## What you need to do:
In the records below, count the lines that have "earlier" and answer with the number alone.

## Recorded information:

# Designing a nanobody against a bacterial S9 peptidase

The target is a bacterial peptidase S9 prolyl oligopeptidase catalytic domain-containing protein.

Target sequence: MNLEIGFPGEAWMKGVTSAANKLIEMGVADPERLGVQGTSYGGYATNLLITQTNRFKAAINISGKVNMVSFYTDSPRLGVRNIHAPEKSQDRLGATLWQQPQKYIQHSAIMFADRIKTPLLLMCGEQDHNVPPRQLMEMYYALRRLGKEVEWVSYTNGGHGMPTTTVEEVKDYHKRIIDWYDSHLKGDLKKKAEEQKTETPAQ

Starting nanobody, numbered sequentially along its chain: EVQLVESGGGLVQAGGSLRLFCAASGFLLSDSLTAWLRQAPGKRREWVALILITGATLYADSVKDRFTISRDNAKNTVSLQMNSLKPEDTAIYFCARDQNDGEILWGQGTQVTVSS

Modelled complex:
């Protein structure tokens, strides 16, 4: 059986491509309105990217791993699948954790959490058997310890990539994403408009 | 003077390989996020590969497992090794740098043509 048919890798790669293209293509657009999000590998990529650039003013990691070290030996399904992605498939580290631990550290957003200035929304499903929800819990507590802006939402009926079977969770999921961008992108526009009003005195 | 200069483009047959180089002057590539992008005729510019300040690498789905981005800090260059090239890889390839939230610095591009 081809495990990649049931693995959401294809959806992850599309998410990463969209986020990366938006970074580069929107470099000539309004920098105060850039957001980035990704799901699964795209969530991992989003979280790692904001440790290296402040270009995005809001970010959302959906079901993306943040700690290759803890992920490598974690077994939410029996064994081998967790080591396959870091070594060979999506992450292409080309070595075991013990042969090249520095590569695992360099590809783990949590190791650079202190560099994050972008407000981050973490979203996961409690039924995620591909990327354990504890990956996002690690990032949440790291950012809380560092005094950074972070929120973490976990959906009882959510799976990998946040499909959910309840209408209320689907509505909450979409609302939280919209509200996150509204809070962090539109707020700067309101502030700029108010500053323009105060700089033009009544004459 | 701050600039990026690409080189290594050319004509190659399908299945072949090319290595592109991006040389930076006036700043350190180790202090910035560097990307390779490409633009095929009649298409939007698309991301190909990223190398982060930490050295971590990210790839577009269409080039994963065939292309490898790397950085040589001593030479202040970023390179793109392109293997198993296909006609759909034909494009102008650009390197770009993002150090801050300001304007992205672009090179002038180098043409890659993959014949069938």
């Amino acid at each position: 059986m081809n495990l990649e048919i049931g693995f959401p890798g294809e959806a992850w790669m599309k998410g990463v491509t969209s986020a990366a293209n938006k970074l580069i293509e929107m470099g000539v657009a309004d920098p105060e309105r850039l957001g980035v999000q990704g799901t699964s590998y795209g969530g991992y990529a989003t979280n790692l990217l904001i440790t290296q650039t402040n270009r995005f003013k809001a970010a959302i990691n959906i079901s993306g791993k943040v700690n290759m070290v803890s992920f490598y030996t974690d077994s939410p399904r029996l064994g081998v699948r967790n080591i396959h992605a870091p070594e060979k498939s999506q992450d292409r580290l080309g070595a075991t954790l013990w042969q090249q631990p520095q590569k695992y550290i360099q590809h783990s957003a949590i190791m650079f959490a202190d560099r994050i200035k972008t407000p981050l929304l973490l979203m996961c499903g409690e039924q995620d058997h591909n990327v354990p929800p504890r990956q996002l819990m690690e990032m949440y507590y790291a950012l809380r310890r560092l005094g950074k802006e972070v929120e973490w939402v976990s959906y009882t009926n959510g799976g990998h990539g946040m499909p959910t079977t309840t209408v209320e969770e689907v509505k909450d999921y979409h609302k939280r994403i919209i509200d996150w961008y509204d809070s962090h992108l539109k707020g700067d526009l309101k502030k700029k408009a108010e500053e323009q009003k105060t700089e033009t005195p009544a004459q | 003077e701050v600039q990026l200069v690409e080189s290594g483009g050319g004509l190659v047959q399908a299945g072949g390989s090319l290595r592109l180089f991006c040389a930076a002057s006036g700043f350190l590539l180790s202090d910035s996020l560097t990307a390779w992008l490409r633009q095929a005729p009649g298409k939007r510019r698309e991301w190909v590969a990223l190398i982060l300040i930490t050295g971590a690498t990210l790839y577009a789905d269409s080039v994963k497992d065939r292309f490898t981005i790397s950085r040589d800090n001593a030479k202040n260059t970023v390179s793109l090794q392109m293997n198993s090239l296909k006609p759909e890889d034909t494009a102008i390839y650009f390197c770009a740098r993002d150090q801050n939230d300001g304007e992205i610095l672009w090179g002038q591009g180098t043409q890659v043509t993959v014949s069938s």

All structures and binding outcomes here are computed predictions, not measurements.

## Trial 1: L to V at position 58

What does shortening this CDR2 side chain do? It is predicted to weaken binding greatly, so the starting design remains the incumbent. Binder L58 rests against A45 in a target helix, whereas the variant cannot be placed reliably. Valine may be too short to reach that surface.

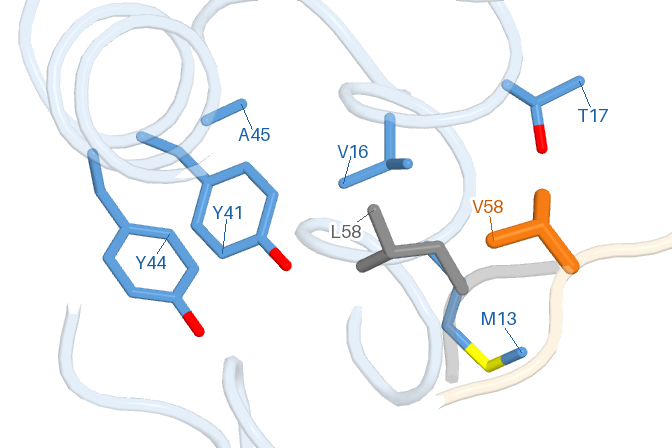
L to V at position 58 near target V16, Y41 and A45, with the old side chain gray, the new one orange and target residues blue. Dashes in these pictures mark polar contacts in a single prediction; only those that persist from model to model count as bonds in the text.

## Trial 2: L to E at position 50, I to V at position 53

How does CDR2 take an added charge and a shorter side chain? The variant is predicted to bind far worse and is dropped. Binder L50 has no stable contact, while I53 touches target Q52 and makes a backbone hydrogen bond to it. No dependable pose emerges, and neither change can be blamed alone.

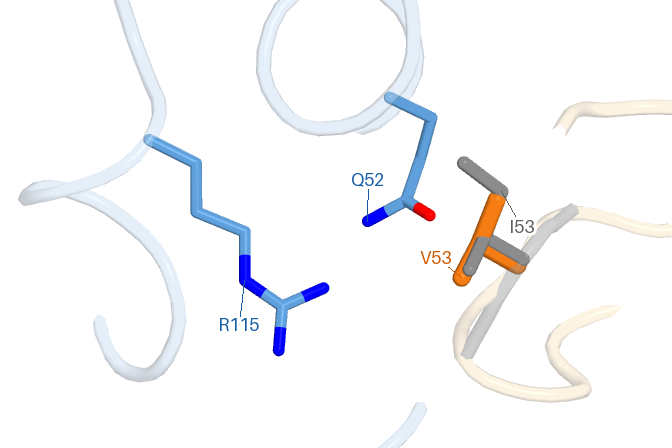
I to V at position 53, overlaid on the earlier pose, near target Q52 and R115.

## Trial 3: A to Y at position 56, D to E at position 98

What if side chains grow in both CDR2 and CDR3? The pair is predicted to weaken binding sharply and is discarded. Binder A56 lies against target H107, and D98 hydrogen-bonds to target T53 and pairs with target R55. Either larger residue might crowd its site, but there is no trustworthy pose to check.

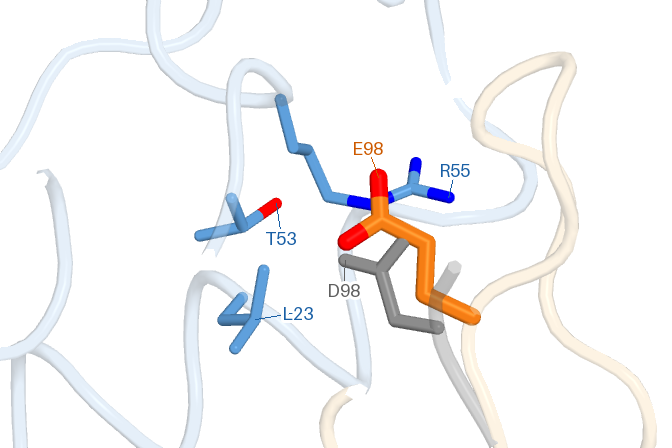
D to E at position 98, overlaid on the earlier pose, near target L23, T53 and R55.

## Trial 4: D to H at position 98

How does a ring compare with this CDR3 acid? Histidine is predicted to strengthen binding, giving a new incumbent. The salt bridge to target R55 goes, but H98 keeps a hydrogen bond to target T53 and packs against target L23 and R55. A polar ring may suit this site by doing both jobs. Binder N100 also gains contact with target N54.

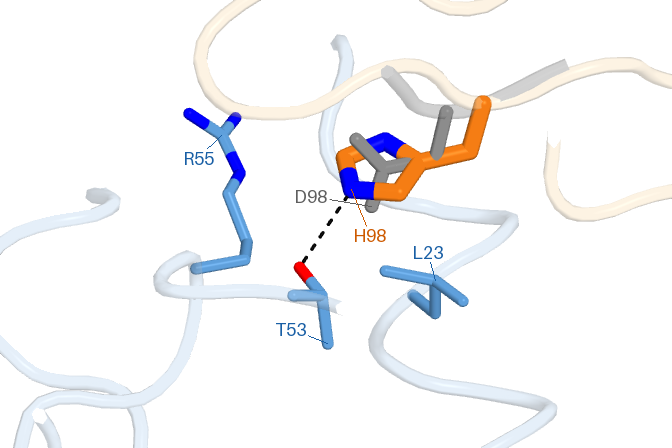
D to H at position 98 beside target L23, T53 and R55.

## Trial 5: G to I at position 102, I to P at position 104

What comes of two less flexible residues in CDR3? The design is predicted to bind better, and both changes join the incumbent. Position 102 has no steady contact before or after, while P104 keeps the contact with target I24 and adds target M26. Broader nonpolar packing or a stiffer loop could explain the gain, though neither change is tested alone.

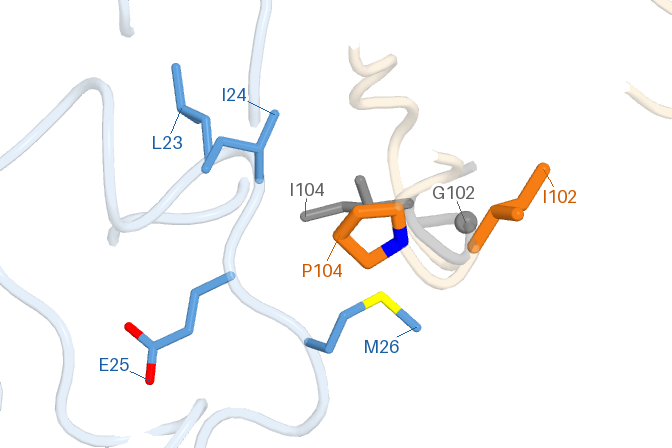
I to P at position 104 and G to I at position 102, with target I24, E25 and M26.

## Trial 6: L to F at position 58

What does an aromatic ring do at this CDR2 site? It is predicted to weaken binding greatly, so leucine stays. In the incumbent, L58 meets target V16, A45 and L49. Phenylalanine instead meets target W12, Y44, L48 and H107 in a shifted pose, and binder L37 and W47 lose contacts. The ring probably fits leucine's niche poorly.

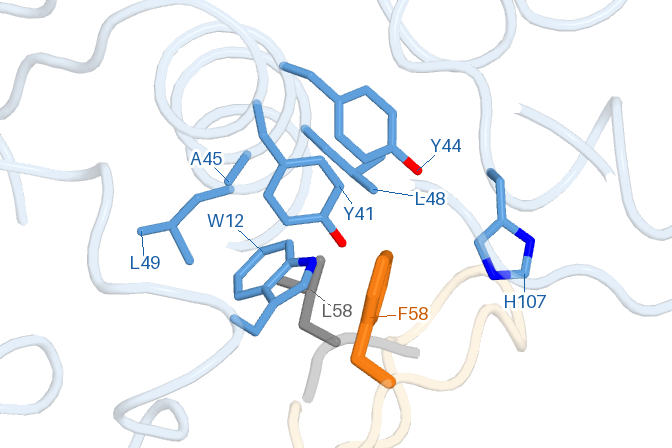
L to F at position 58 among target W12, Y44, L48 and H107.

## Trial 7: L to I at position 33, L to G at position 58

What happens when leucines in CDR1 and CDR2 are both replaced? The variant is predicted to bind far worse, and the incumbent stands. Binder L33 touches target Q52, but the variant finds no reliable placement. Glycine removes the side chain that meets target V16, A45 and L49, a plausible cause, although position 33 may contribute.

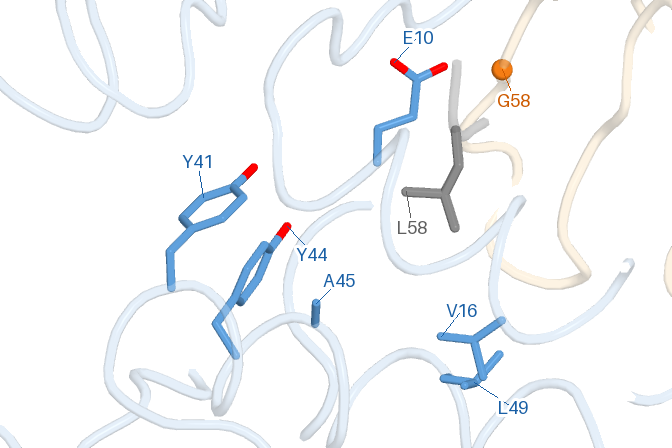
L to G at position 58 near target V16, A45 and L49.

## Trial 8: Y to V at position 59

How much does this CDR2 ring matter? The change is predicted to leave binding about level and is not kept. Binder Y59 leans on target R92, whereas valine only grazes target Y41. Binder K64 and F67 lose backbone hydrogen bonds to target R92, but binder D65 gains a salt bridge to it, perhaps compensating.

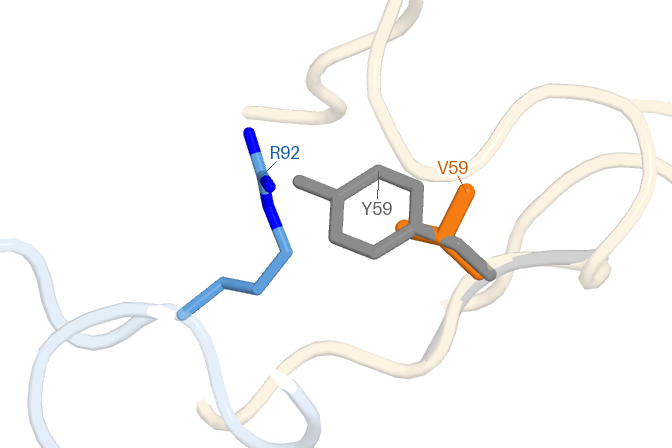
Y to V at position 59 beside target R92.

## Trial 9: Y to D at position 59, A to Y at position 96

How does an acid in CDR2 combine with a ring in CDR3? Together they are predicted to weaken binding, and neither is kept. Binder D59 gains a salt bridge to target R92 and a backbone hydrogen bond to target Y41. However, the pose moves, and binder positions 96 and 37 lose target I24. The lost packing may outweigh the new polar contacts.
==
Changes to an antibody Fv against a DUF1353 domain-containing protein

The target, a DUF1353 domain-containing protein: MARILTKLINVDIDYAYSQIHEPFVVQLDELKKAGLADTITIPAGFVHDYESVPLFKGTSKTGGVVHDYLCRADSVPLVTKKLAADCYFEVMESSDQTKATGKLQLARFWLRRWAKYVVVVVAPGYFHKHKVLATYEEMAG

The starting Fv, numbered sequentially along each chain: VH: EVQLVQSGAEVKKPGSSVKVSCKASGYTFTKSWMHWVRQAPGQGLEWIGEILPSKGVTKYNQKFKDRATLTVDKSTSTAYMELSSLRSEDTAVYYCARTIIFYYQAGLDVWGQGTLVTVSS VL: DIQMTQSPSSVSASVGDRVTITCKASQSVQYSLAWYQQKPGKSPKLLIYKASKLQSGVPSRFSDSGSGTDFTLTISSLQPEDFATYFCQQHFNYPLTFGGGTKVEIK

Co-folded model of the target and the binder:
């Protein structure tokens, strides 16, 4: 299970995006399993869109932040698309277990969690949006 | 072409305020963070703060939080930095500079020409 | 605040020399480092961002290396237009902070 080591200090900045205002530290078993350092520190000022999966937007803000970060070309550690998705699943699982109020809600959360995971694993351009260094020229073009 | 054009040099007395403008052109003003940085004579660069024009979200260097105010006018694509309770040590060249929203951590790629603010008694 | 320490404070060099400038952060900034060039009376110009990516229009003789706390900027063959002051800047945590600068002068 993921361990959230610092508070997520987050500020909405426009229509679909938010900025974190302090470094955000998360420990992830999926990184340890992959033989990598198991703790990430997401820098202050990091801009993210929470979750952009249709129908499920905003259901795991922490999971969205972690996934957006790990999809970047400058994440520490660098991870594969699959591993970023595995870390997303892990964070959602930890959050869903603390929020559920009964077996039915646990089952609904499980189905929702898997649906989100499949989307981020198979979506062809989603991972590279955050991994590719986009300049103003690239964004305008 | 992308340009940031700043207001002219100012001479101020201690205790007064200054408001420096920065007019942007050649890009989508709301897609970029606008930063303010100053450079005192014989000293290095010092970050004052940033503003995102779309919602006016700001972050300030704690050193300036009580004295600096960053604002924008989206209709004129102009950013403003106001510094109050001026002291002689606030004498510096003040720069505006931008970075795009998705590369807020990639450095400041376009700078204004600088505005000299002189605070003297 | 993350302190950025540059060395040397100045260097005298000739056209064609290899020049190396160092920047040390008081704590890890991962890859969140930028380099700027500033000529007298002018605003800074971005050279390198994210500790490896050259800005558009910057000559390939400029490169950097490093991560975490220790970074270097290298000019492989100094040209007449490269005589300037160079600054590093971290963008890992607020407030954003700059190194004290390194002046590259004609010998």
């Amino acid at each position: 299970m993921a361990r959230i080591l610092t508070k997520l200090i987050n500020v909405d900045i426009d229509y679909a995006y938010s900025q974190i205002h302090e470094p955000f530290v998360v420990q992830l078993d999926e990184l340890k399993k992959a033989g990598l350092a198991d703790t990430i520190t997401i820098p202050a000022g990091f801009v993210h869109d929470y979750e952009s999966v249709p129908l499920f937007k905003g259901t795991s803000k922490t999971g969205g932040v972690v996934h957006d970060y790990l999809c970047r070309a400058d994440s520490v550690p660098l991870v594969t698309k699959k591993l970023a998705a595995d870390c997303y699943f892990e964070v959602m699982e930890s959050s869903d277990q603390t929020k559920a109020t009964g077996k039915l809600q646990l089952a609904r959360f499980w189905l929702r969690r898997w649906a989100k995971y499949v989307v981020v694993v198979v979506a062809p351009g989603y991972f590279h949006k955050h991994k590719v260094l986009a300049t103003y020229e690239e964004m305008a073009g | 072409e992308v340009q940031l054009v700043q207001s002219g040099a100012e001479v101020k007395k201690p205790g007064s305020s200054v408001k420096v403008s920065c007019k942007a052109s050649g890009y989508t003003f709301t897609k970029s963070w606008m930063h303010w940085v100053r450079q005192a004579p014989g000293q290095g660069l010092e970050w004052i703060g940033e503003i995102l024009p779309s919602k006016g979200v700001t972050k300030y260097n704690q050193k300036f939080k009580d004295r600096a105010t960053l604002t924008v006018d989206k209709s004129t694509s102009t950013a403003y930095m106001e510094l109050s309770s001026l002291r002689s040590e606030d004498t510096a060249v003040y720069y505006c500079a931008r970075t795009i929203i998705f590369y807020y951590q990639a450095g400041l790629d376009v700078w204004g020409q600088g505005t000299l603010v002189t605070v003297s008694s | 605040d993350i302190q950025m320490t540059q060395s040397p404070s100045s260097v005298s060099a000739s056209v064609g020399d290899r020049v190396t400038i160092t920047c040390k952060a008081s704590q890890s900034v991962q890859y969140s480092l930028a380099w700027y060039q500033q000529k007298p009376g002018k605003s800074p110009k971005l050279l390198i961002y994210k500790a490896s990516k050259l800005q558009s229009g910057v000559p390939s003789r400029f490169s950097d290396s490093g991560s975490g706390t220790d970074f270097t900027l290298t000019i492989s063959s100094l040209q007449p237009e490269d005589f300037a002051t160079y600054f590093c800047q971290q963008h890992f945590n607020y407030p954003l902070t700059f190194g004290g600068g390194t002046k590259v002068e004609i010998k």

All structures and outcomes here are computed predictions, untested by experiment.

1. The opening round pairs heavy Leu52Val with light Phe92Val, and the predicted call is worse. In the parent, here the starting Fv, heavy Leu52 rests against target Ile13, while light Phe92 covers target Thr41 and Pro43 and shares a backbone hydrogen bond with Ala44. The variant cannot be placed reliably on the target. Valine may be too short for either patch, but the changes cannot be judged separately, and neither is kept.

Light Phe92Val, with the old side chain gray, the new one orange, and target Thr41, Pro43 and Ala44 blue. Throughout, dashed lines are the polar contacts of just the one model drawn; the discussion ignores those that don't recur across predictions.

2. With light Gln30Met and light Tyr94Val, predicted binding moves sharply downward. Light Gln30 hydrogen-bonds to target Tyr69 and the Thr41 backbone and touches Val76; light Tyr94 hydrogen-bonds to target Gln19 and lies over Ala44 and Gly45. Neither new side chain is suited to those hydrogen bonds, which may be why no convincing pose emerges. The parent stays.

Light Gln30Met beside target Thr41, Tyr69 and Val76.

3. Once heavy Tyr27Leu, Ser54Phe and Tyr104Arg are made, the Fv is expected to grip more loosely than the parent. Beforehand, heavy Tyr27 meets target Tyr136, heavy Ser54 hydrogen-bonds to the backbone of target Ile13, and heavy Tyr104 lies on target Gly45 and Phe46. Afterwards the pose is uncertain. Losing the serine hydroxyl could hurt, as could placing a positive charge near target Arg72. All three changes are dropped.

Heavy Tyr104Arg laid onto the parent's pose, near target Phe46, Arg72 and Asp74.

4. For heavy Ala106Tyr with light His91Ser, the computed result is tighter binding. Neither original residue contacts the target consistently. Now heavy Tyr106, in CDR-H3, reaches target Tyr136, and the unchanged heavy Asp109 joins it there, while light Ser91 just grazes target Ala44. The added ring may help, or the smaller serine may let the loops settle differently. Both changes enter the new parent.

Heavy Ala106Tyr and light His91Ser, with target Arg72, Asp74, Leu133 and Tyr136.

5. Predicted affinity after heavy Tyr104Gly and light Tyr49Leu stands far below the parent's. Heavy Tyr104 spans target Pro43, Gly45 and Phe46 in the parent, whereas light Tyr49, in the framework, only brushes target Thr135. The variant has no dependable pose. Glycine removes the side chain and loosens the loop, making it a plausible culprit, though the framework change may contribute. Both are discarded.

## Response to this task:
2